*Task*
Every line of the data below should be printed exactly.

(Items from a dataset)
* * * * *

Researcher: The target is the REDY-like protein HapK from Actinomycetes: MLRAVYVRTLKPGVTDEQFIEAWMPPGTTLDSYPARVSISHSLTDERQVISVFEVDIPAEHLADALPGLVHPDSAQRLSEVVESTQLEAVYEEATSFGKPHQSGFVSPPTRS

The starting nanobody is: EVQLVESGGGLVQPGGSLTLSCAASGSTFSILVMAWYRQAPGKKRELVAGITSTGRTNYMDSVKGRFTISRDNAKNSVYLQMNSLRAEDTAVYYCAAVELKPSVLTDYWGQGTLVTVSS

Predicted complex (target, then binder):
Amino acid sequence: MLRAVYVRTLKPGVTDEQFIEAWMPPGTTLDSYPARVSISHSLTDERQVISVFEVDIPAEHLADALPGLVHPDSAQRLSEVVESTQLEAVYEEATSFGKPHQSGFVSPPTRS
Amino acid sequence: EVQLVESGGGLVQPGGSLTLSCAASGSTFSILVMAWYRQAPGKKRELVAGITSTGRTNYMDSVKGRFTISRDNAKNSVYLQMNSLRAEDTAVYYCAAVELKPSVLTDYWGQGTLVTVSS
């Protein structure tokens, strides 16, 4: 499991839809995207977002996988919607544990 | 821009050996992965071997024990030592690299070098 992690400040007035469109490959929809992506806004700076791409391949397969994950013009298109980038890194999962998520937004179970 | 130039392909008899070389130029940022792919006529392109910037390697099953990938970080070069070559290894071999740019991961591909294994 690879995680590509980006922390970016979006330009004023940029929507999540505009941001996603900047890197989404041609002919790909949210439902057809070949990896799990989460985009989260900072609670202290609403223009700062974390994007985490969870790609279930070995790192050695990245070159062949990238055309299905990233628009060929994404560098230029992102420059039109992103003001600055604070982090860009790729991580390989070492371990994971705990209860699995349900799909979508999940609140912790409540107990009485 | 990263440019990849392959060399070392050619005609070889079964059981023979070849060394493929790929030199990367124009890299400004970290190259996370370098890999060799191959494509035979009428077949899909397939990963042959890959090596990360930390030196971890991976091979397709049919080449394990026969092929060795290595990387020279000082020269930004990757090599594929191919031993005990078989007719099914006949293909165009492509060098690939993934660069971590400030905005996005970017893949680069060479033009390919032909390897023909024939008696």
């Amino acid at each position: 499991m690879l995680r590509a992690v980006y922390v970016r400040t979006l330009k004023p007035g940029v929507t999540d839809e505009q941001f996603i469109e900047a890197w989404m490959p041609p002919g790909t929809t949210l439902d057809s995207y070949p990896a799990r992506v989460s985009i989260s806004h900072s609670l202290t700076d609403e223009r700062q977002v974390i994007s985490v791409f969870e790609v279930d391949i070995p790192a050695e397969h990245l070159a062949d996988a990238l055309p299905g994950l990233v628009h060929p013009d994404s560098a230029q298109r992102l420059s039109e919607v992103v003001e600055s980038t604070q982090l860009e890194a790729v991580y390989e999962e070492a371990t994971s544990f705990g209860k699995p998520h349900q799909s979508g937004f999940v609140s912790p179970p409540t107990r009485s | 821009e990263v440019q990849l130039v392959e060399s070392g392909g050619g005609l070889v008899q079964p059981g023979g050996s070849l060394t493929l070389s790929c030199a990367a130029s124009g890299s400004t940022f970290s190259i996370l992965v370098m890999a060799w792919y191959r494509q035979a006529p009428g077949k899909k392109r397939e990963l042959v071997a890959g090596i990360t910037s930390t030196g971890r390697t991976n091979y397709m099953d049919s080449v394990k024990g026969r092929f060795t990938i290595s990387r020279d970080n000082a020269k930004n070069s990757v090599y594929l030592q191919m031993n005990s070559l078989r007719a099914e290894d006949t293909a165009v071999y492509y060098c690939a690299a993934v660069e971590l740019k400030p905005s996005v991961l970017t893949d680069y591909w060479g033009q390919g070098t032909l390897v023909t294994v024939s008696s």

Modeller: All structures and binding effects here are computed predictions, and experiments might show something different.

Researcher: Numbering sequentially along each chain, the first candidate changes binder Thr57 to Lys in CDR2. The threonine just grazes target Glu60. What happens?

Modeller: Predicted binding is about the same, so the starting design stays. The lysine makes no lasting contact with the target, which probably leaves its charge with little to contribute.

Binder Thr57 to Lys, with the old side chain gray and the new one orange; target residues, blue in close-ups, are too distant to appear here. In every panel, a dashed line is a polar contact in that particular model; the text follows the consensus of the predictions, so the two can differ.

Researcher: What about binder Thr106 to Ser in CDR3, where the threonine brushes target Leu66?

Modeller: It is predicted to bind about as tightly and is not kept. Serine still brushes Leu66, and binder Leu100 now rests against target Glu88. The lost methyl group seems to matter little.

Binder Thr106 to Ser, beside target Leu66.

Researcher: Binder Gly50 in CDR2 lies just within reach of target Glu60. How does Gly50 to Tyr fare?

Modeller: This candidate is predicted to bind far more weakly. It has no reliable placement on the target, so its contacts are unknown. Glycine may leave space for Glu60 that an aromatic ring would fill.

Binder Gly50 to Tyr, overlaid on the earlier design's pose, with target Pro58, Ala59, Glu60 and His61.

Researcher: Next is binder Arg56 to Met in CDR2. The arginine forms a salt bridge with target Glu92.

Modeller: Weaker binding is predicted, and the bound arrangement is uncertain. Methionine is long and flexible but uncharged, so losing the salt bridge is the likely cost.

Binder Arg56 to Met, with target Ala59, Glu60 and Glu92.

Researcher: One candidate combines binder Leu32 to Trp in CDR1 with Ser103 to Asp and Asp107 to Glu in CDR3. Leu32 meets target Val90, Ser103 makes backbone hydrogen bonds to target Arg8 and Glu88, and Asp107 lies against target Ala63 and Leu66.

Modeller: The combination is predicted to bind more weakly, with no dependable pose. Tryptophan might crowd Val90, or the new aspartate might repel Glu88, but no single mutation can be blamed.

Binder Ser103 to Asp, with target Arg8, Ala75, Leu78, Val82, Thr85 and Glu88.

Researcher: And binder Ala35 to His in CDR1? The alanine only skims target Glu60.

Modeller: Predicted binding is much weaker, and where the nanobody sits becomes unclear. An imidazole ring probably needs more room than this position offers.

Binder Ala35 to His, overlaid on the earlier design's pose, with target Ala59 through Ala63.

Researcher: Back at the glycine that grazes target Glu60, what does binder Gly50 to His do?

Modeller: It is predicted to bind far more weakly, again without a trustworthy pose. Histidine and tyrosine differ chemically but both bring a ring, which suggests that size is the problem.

* * * * *

*Task response*
Researcher: The target is the REDY-like protein HapK from Actinomycetes: MLRAVYVRTLKPGVTDEQFIEAWMPPGTTLDSYPARVSISHSLTDERQVISVFEVDIPAEHLADALPGLVHPDSAQRLSEVVESTQLEAVYEEATSFGKPHQSGFVSPPTRS

The starting nanobody is: EVQLVESGGGLVQPGGSLTLSCAASGSTFSILVMAWYRQAPGKKRELVAGITSTGRTNYMDSVKGRFTISRDNAKNSVYLQMNSLRAEDTAVYYCAAVELKPSVLTDYWGQGTLVTVSS

Predicted complex (target, then binder):
Amino acid sequence: MLRAVYVRTLKPGVTDEQFIEAWMPPGTTLDSYPARVSISHSLTDERQVISVFEVDIPAEHLADALPGLVHPDSAQRLSEVVESTQLEAVYEEATSFGKPHQSGFVSPPTRS
Amino acid sequence: EVQLVESGGGLVQPGGSLTLSCAASGSTFSILVMAWYRQAPGKKRELVAGITSTGRTNYMDSVKGRFTISRDNAKNSVYLQMNSLRAEDTAVYYCAAVELKPSVLTDYWGQGTLVTVSS
């Protein structure tokens, strides 16, 4: 499991839809995207977002996988919607544990 | 821009050996992965071997024990030592690299070098 992690400040007035469109490959929809992506806004700076791409391949397969994950013009298109980038890194999962998520937004179970 | 130039392909008899070389130029940022792919006529392109910037390697099953990938970080070069070559290894071999740019991961591909294994 690879995680590509980006922390970016979006330009004023940029929507999540505009941001996603900047890197989404041609002919790909949210439902057809070949990896799990989460985009989260900072609670202290609403223009700062974390994007985490969870790609279930070995790192050695990245070159062949990238055309299905990233628009060929994404560098230029992102420059039109992103003001600055604070982090860009790729991580390989070492371990994971705990209860699995349900799909979508999940609140912790409540107990009485 | 990263440019990849392959060399070392050619005609070889079964059981023979070849060394493929790929030199990367124009890299400004970290190259996370370098890999060799191959494509035979009428077949899909397939990963042959890959090596990360930390030196971890991976091979397709049919080449394990026969092929060795290595990387020279000082020269930004990757090599594929191919031993005990078989007719099914006949293909165009492509060098690939993934660069971590400030905005996005970017893949680069060479033009390919032909390897023909024939008696």
């Amino acid at each position: 499991m690879l995680r590509a992690v980006y922390v970016r400040t979006l330009k004023p007035g940029v929507t999540d839809e505009q941001f996603i469109e900047a890197w989404m490959p041609p002919g790909t929809t949210l439902d057809s995207y070949p990896a799990r992506v989460s985009i989260s806004h900072s609670l202290t700076d609403e223009r700062q977002v974390i994007s985490v791409f969870e790609v279930d391949i070995p790192a050695e397969h990245l070159a062949d996988a990238l055309p299905g994950l990233v628009h060929p013009d994404s560098a230029q298109r992102l420059s039109e919607v992103v003001e600055s980038t604070q982090l860009e890194a790729v991580y390989e999962e070492a371990t994971s544990f705990g209860k699995p998520h349900q799909s979508g937004f999940v609140s912790p179970p409540t107990r009485s | 821009e990263v440019q990849l130039v392959e060399s070392g392909g050619g005609l070889v008899q079964p059981g023979g050996s070849l060394t493929l070389s790929c030199a990367a130029s124009g890299s400004t940022f970290s190259i996370l992965v370098m890999a060799w792919y191959r494509q035979a006529p009428g077949k899909k392109r397939e990963l042959v071997a890959g090596i990360t910037s930390t030196g971890r390697t991976n091979y397709m099953d049919s080449v394990k024990g026969r092929f060795t990938i290595s990387r020279d970080n000082a020269k930004n070069s990757v090599y594929l030592q191919m031993n005990s070559l078989r007719a099914e290894d006949t293909a165009v071999y492509y060098c690939a690299a993934v660069e971590l740019k400030p905005s996005v991961l970017t893949d680069y591909w060479g033009q390919g070098t032909l390897v023909t294994v024939s008696s």

Modeller: All structures and binding effects here are computed predictions, and experiments might show something different.

Researcher: Numbering sequentially along each chain, the first candidate changes binder Thr57 to Lys in CDR2. The threonine just grazes target Glu60. What happens?

Modeller: Predicted binding is about the same, so the starting design stays. The lysine makes no lasting contact with the target, which probably leaves its charge with little to contribute.

Binder Thr57 to Lys, with the old side chain gray and the new one orange; target residues, blue in close-ups, are too distant to appear here. In every panel, a dashed line is a polar contact in that particular model; the text follows the consensus of the predictions, so the two can differ.

Researcher: What about binder Thr106 to Ser in CDR3, where the threonine brushes target Leu66?

Modeller: It is predicted to bind about as tightly and is not kept. Serine still brushes Leu66, and binder Leu100 now rests against target Glu88. The lost methyl group seems to matter little.

Binder Thr106 to Ser, beside target Leu66.

Researcher: Binder Gly50 in CDR2 lies just within reach of target Glu60. How does Gly50 to Tyr fare?

Modeller: This candidate is predicted to bind far more weakly. It has no reliable placement on the target, so its contacts are unknown. Glycine may leave space for Glu60 that an aromatic ring would fill.

Binder Gly50 to Tyr, overlaid on the earlier design's pose, with target Pro58, Ala59, Glu60 and His61.

Researcher: Next is binder Arg56 to Met in CDR2. The arginine forms a salt bridge with target Glu92.

Modeller: Weaker binding is predicted, and the bound arrangement is uncertain. Methionine is long and flexible but uncharged, so losing the salt bridge is the likely cost.

Binder Arg56 to Met, with target Ala59, Glu60 and Glu92.

Researcher: One candidate combines binder Leu32 to Trp in CDR1 with Ser103 to Asp and Asp107 to Glu in CDR3. Leu32 meets target Val90, Ser103 makes backbone hydrogen bonds to target Arg8 and Glu88, and Asp107 lies against target Ala63 and Leu66.

Modeller: The combination is predicted to bind more weakly, with no dependable pose. Tryptophan might crowd Val90, or the new aspartate might repel Glu88, but no single mutation can be blamed.

Binder Ser103 to Asp, with target Arg8, Ala75, Leu78, Val82, Thr85 and Glu88.

Researcher: And binder Ala35 to His in CDR1? The alanine only skims target Glu60.

Modeller: Predicted binding is much weaker, and where the nanobody sits becomes unclear. An imidazole ring probably needs more room than this position offers.

Binder Ala35 to His, overlaid on the earlier design's pose, with target Ala59 through Ala63.

Researcher: Back at the glycine that grazes target Glu60, what does binder Gly50 to His do?

Modeller: It is predicted to bind far more weakly, again without a trustworthy pose. Histidine and tyrosine differ chemically but both bring a ring, which suggests that size is the problem.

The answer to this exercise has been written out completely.